Basta voltarsi dall’altra parte

Interessante il commento di uno degli amministratori del gruppo cittadino di Facebook “Sei di Tavazzano” che propone una riflessione diretta e scritta con il cuore, che vuole far pensare alla situazione complessiva che spesso viviamo in Italia, inscindibile da quanto successo mercoledì sera nel piccolo paese del Lodigiano. Parole che esortano i cittadini ad intervenire, a non girarsi dall’altra parte, a ricordarsi che l’unione fa sempre la forza.

“E sagra sia..e sagra fu!!! Dalla notte dei tempi non è sagra senza rissa, ma quest’anno hanno dato il meglio del peggio…. Ieri sera un cittadino del gruppo voleva pubblicare un video e foto della rissa. Abbiamo deciso di non pubblicare per evitare di esporre in prima persona questo cittadino che ha filmato da casa sua ,parte della rissa. Invito il cittadino/ina a consegnare video e foto alle forze dell’ordine.
Riporto quanto mi è arrivato, io non ho avuto modo di verificare di persona in quanto non presente al momento, ma ho incrociato varie voci…

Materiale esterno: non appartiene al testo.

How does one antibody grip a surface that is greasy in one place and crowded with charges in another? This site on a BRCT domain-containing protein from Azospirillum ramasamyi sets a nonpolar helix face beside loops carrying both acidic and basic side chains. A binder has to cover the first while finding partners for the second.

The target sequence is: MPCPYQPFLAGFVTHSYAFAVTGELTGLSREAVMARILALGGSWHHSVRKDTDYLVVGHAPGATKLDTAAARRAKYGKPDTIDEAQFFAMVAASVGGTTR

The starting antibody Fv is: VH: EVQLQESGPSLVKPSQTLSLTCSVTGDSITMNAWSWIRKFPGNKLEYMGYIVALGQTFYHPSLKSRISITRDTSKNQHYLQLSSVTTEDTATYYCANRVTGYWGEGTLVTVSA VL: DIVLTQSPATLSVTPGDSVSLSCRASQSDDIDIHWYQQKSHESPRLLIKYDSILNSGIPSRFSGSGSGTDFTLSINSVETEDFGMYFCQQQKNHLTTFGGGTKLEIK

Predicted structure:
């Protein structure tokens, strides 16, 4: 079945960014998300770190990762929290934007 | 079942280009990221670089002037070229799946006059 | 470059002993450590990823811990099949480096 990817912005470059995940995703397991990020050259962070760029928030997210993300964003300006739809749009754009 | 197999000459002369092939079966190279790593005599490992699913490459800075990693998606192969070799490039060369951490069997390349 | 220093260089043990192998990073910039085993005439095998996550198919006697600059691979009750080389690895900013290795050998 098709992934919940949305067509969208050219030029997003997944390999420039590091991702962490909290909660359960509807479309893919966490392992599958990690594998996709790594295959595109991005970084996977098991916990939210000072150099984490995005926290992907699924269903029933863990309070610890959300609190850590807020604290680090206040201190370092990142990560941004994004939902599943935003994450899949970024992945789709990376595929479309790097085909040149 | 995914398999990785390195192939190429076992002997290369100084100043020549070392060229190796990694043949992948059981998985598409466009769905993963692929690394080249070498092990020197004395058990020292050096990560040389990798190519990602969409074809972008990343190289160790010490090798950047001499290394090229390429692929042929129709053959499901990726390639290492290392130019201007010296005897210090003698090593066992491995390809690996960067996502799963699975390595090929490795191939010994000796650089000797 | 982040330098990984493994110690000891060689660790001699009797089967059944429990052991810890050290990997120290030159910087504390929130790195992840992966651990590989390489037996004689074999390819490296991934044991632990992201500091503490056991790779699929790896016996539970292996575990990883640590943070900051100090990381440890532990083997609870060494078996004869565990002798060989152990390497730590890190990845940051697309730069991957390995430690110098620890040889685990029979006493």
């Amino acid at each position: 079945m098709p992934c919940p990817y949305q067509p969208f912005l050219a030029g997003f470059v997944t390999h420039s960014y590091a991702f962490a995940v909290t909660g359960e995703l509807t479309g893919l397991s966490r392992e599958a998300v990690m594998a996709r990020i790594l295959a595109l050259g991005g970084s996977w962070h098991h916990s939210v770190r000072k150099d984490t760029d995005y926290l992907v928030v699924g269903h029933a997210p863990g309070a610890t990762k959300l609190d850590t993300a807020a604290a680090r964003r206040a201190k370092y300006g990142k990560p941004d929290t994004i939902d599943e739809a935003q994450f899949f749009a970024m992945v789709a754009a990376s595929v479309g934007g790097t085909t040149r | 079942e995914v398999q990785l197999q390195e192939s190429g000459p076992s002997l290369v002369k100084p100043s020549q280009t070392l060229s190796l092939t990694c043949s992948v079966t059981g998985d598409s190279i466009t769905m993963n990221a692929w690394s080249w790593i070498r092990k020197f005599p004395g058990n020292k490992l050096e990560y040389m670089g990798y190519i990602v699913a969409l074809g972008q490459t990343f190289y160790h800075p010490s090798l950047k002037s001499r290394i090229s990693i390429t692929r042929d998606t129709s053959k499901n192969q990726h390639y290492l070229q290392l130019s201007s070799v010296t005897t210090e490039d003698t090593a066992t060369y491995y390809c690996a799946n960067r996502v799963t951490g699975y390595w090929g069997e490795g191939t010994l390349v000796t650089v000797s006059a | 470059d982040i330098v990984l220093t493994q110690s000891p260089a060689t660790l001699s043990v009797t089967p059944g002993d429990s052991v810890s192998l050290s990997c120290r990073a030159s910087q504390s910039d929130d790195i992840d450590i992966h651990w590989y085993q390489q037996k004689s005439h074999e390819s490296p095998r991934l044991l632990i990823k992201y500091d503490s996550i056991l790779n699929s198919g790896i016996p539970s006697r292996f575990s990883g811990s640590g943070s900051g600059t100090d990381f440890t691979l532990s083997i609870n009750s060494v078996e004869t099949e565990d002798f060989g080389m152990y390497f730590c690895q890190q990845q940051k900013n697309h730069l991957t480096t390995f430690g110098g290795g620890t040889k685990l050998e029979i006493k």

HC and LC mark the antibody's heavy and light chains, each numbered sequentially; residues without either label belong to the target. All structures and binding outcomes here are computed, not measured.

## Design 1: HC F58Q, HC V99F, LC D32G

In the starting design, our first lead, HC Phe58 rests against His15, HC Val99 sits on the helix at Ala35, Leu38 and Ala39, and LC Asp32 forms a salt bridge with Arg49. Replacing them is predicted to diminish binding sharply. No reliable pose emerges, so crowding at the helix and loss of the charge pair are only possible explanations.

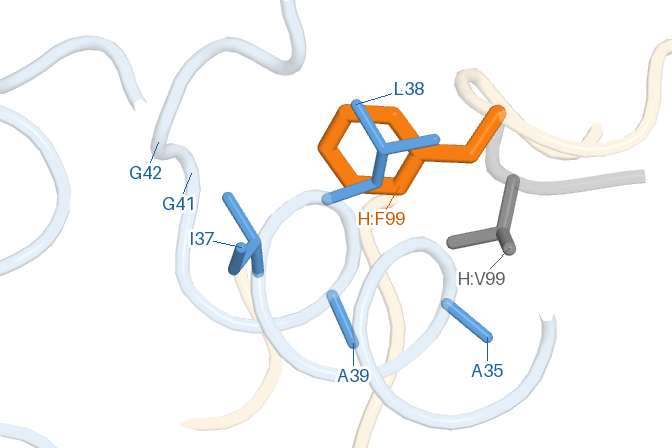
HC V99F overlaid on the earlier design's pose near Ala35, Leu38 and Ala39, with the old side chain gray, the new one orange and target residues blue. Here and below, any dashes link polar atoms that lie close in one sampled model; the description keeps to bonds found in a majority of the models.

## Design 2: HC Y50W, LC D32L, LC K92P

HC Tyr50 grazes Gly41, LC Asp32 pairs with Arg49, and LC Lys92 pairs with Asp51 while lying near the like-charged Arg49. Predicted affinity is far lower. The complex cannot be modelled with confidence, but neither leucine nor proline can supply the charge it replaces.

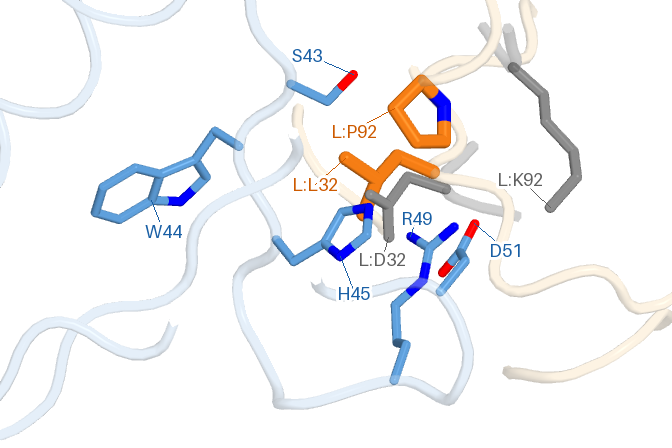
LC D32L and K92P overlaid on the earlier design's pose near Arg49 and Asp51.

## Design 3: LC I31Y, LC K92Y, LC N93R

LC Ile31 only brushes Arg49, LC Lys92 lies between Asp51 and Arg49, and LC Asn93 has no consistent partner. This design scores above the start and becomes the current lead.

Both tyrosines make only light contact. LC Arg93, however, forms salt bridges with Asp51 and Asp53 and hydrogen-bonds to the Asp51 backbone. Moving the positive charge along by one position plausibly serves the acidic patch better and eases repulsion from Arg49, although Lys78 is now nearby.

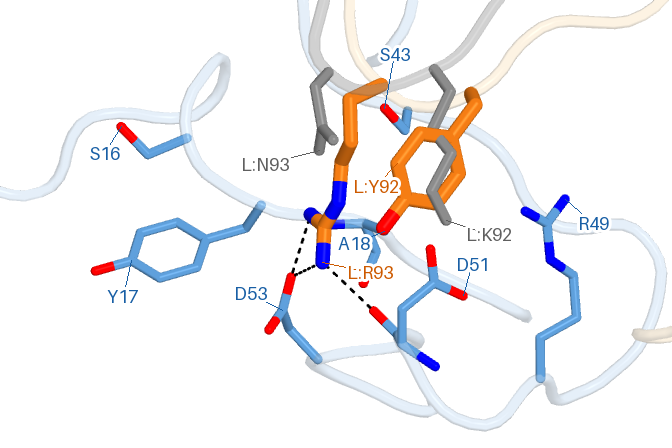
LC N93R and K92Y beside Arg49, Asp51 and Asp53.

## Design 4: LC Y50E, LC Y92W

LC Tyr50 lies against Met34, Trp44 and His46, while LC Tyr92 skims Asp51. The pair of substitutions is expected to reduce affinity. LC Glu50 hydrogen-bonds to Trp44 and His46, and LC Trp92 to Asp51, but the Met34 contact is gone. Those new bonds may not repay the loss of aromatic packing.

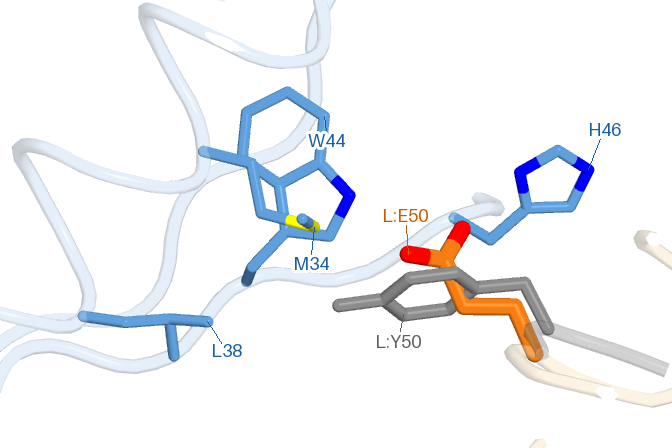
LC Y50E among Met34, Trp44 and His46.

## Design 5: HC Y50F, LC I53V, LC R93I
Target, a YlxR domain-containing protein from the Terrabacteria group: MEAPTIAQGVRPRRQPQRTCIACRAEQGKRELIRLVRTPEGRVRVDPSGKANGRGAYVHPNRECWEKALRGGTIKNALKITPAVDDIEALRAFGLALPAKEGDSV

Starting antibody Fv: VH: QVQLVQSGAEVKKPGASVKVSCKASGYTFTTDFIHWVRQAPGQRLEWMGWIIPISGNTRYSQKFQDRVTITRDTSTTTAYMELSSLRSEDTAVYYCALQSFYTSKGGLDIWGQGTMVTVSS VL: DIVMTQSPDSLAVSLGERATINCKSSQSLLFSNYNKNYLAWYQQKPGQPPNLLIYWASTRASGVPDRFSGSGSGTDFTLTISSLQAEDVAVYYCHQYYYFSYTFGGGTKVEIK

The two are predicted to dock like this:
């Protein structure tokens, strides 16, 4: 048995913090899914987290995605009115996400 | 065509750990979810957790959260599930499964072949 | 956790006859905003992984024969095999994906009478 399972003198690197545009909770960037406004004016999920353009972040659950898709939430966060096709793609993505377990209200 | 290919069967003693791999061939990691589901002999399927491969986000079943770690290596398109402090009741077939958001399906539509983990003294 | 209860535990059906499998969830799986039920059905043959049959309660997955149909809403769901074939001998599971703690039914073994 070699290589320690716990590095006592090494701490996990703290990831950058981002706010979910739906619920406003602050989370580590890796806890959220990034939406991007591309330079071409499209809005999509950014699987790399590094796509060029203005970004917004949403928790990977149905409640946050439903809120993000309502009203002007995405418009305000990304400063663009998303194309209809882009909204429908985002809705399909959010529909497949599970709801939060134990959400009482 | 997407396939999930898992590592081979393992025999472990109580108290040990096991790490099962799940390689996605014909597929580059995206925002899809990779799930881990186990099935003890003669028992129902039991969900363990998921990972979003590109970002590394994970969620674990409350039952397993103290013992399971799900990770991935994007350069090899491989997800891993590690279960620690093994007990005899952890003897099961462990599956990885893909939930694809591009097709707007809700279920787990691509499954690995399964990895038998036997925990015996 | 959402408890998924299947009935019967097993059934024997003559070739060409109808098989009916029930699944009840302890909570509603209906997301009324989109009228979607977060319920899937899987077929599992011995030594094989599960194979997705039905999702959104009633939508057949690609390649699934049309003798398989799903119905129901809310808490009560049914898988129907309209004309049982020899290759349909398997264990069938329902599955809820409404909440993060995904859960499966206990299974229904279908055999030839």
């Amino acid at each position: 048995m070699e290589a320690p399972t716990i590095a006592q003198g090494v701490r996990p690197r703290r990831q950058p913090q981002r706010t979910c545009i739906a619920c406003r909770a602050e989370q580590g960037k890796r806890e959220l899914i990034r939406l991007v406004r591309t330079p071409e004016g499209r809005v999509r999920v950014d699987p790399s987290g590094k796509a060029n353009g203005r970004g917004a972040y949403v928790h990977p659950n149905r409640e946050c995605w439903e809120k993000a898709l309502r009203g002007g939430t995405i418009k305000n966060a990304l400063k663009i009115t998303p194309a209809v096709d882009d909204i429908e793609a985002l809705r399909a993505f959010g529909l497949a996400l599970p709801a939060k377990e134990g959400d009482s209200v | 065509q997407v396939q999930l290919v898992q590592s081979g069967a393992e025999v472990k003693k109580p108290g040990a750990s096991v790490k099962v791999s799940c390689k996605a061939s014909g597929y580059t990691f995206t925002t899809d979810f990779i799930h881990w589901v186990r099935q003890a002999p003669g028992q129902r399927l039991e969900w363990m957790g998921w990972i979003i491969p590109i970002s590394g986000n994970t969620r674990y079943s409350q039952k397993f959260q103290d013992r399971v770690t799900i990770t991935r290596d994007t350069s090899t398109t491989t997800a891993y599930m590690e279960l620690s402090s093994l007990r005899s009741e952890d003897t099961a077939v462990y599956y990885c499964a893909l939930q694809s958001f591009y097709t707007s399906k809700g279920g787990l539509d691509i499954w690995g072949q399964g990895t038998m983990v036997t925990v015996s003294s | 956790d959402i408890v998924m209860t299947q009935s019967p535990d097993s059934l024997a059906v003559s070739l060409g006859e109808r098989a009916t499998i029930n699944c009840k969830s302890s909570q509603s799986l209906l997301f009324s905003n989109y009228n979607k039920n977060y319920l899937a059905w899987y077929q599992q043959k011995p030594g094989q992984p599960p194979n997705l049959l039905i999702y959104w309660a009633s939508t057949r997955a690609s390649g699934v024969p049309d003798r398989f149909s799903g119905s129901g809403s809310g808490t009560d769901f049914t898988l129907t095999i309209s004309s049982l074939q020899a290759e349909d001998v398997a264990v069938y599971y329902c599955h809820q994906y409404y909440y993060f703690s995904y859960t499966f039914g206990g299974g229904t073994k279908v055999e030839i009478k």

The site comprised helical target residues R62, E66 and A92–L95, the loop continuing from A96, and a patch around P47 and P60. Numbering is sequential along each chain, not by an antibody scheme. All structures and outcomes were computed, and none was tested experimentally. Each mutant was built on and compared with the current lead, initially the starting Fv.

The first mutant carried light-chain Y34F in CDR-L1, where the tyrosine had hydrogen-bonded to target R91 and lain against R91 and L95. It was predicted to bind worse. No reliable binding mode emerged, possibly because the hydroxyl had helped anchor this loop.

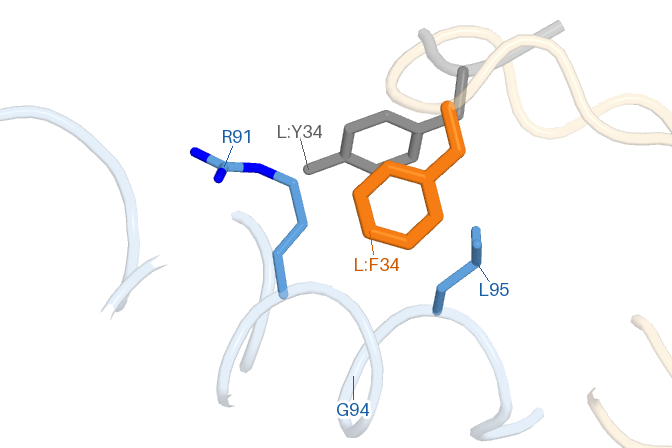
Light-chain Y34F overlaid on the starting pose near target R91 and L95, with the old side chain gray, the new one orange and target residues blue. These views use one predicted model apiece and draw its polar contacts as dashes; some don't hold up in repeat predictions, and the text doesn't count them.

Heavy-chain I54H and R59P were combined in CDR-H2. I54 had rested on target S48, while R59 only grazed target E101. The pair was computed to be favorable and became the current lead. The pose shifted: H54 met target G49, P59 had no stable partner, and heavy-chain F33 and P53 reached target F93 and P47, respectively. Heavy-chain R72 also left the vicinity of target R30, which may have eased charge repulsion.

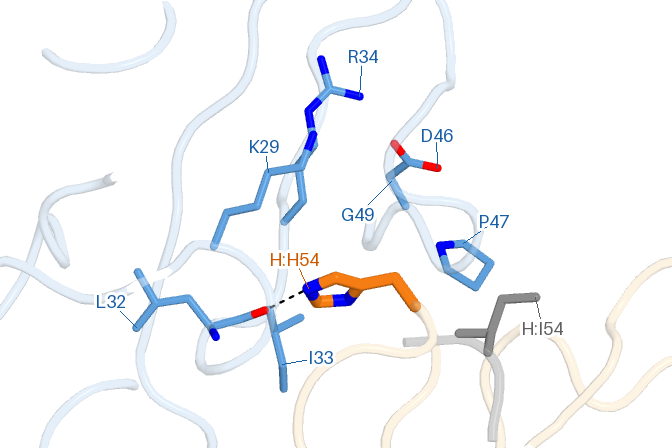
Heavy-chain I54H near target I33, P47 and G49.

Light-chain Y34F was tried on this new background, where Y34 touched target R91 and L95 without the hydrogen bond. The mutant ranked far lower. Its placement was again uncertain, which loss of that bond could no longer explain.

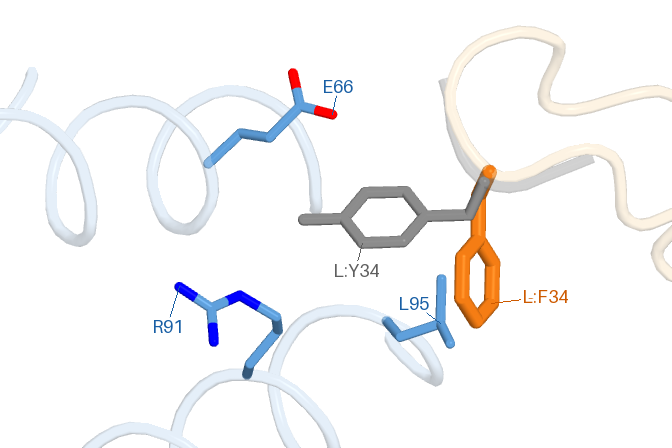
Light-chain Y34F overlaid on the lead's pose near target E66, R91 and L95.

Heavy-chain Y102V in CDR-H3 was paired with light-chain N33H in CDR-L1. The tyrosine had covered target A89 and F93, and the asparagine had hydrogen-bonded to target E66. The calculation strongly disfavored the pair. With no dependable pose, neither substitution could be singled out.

-Rissa scoppiata per futili motivi
– protezione civile quasi investita
– transenne divelte da ingresso furioso di un SUV
– mazze da baseball
E vissero tutti mazziati e scontenti.
Usciamo da un fatto di cronaca grave,la morte del 21enne Willy, pestato senza pietà da 4 coglioni di merda….si 4 coglioni, per essere intervenuto per salvare la pelle ad un amico. Non mi soffermo sul fatto che fosse nero,perché i 4 coglioni l’avrebbero fatto con chiunque gli capitasse davanti. Non importa che sia nero, bianco ,rosso o giallo ….parliamo di vite umane a prescindere. […] Non accuso le arti marziali ma il loro presunto maestro si dovrebbe fare 2 domande in merito… Dico di Willy, perché oramai (purtroppo) in queste circostanze la gente gira la testa dall’altra parte senza intervenire o peggio filma le aggressioni per poi pubblicarle per ricevere like. Se ieri ,da come dicono le voci,erano una marea di persone coinvolte, e giravano mazze da baseball, senza sapere ciò che non si è visto , tipo lame, tirapugni o armi… Non è successo il peggio possiamo ritenerci solo fortunati.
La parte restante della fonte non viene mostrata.